The new constitutions of Ecuador and
Bolivia describe the two countries as plurinational states. They allow the
participation of all the social sectors and groups and guarantee some specific
rights to the indigenous nationalities. Thanks to empowerment, the indigenous
people in Ecuador and Bolivia are well-organised at the grassroots, regional
and national levels. They are demanding better access to land, autonomy,
basic services, environmental protection and political representation.

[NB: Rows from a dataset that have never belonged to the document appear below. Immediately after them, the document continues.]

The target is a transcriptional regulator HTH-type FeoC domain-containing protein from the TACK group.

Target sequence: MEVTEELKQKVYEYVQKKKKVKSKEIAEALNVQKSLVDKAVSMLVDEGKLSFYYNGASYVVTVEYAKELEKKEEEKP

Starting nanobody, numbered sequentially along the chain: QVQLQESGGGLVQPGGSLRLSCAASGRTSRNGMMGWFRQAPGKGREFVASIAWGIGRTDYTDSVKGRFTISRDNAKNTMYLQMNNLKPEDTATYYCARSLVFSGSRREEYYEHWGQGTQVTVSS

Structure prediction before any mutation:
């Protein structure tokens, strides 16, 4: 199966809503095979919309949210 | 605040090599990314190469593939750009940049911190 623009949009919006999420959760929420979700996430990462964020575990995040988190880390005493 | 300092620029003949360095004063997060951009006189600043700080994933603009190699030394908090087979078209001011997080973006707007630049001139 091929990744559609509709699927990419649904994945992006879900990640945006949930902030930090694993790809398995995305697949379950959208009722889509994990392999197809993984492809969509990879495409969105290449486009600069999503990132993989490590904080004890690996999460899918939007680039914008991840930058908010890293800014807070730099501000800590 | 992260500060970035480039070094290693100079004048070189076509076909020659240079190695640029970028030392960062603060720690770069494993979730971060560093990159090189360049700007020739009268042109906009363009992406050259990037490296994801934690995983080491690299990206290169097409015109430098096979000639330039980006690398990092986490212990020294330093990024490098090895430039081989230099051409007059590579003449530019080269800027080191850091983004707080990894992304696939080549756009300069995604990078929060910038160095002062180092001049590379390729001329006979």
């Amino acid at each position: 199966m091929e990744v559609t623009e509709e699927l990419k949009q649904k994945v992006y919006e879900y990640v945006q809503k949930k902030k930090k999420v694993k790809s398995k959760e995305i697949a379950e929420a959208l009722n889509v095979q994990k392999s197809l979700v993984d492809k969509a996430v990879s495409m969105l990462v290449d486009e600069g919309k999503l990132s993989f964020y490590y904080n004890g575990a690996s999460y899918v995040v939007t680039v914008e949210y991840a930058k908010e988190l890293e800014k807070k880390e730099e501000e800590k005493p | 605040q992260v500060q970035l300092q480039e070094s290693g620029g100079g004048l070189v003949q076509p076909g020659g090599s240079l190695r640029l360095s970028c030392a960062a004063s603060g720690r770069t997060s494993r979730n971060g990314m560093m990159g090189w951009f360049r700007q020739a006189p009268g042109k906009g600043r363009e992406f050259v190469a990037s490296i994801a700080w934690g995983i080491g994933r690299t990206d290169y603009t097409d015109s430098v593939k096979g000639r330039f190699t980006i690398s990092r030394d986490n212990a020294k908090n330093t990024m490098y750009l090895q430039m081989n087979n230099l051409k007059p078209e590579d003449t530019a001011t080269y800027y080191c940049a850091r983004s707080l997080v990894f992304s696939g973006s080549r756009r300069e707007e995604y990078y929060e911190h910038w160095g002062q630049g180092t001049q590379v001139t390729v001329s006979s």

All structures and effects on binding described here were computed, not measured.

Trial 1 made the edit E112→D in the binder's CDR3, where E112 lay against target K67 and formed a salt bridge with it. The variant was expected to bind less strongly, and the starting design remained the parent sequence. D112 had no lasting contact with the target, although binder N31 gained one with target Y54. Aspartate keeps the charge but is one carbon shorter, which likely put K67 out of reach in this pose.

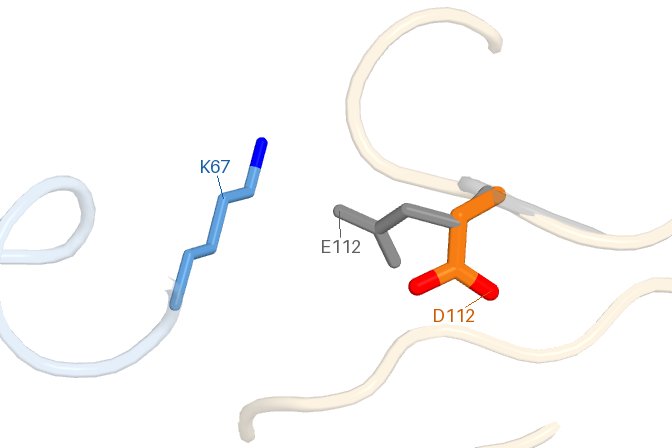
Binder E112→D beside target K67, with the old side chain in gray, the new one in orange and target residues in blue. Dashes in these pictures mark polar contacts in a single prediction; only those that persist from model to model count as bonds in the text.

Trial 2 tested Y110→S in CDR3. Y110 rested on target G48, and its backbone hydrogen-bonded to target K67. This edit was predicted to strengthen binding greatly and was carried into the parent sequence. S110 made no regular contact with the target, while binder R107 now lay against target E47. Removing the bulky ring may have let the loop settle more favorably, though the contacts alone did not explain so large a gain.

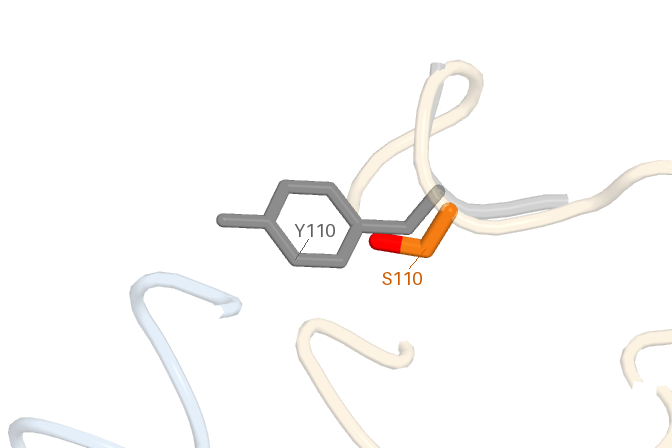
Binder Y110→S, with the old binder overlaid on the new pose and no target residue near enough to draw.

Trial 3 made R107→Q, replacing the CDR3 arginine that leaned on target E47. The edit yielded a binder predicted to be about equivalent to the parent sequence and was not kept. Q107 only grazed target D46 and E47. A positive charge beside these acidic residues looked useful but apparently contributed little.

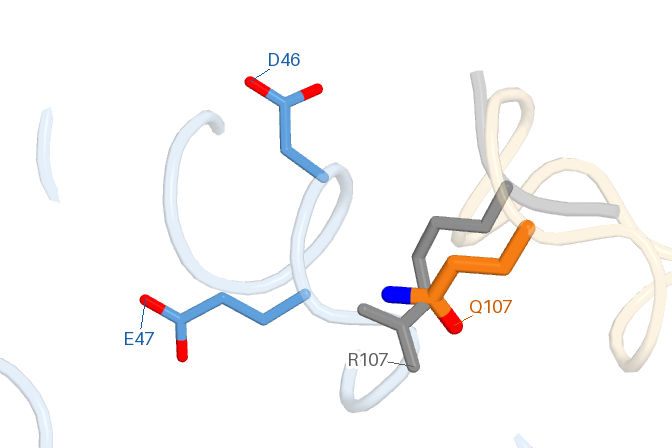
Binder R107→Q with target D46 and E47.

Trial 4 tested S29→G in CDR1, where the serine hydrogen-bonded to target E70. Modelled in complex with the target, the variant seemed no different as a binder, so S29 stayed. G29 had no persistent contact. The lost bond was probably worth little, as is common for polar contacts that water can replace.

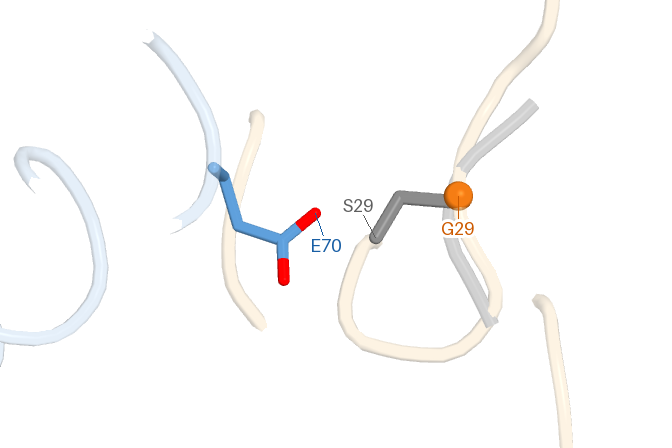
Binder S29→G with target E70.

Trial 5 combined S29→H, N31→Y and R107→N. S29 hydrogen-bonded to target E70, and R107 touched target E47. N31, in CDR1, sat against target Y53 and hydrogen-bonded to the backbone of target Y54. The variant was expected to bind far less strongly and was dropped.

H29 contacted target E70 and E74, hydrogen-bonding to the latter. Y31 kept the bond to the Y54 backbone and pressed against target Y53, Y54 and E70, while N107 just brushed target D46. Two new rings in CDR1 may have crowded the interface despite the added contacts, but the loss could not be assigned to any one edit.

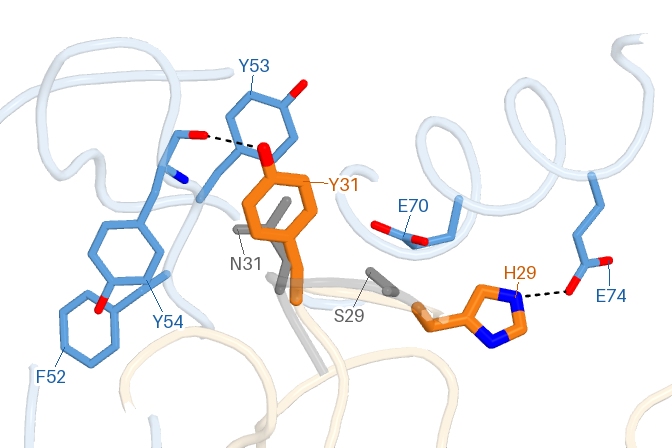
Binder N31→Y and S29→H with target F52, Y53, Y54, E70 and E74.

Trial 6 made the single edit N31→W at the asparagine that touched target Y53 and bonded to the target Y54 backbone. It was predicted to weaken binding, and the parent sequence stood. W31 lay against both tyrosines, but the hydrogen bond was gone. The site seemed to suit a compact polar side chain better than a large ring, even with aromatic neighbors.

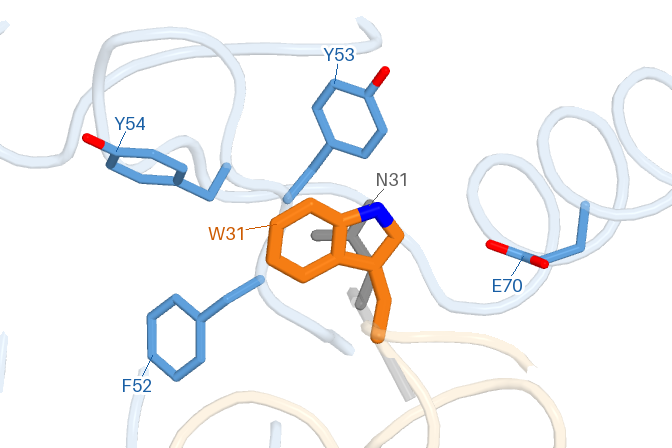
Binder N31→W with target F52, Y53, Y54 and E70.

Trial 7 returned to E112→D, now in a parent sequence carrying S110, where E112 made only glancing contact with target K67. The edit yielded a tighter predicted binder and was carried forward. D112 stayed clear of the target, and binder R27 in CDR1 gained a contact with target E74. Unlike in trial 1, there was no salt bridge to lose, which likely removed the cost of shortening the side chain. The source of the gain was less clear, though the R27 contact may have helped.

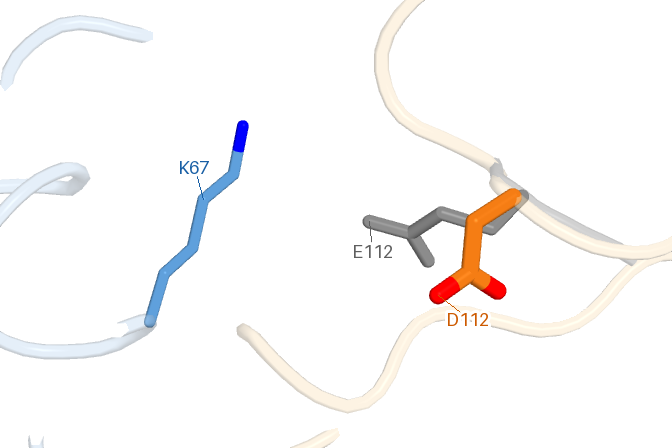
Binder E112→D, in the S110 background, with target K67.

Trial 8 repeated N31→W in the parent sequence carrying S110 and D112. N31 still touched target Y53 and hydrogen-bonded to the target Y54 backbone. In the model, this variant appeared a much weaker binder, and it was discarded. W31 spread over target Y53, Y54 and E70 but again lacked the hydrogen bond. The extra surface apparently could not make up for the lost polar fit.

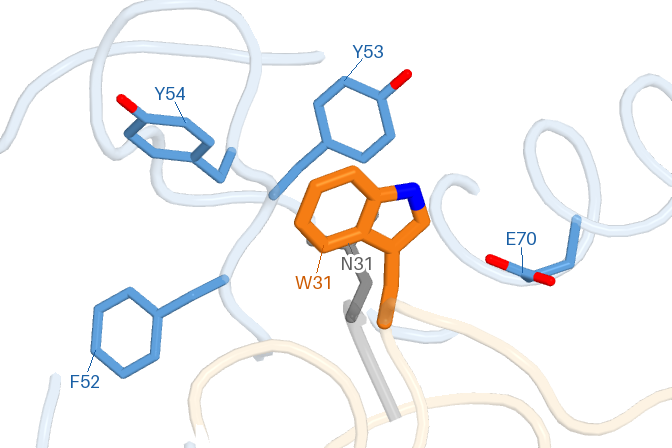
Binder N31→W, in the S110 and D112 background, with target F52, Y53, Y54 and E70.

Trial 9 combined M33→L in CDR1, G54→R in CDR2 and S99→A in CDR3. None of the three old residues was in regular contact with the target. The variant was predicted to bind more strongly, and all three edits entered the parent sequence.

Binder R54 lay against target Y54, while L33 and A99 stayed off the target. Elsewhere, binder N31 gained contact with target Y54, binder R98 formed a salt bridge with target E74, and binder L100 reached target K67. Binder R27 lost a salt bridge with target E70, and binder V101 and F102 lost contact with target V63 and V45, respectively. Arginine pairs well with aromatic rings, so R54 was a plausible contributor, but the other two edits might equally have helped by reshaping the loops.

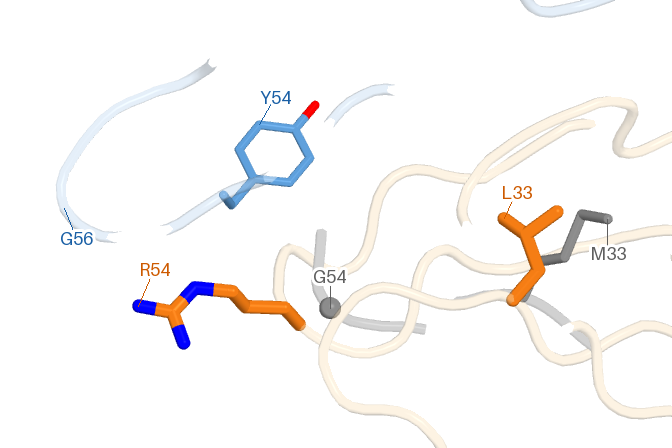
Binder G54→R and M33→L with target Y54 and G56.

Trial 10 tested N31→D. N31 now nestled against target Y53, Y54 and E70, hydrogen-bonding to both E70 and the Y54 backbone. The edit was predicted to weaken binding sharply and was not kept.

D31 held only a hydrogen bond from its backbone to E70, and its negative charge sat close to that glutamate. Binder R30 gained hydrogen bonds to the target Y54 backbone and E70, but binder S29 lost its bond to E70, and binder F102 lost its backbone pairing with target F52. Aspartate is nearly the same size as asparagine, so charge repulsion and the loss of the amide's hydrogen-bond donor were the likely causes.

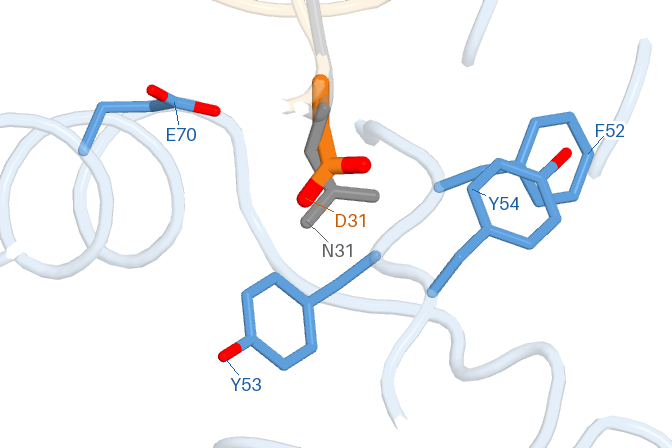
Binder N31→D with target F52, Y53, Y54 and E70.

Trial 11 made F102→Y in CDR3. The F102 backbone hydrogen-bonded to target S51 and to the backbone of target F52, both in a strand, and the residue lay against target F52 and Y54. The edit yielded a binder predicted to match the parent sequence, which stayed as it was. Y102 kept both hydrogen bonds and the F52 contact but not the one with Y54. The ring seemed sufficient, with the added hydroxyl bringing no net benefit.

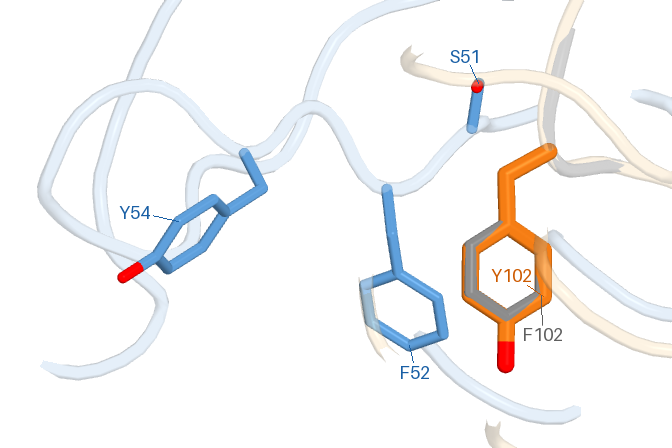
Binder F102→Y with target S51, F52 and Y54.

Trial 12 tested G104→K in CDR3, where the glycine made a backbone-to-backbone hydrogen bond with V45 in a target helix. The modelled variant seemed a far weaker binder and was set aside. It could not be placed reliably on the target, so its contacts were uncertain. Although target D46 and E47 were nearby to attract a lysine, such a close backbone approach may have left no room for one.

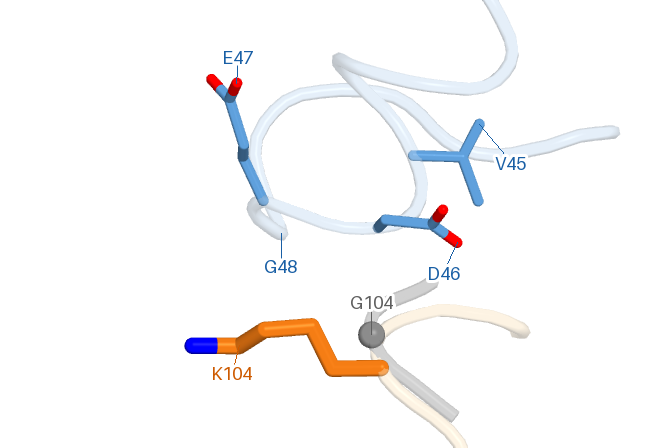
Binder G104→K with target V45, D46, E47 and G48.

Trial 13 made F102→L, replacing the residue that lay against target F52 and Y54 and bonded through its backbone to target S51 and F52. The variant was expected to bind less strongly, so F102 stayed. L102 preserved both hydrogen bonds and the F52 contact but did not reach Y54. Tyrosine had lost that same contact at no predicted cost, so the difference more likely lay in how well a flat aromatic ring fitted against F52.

Ecuador is the first country to incorporate rights of Nature
in the constitution. Nature has “the right to exist, persist, maintain and
regenerate its vital cycles, structures, functions and its processes in
evolution.”
Non-Violence - a Key Weapon
Over the past decade, the indigenous movements have gained
traction. The movements may be new but the struggle is old. It stands firmly in
the tradition of human rights movements led by the most oppressed: the Civil
Rights Movement in the US, the Independence movement in India and the struggle
to end apartheid in South Africa.
Another interesting development has happened which has bolstered
social movements. Peaceful movements have played a significant role in
overthrowing dictatorial regimes. It was not the leftist guerrillas of the New
People’s Army who brought down the Marcos dictatorship in the Philippines. It
was nuns praying the rosary in front of the regime’s tanks, and the millions of
others who brought greater Manila to a standstill.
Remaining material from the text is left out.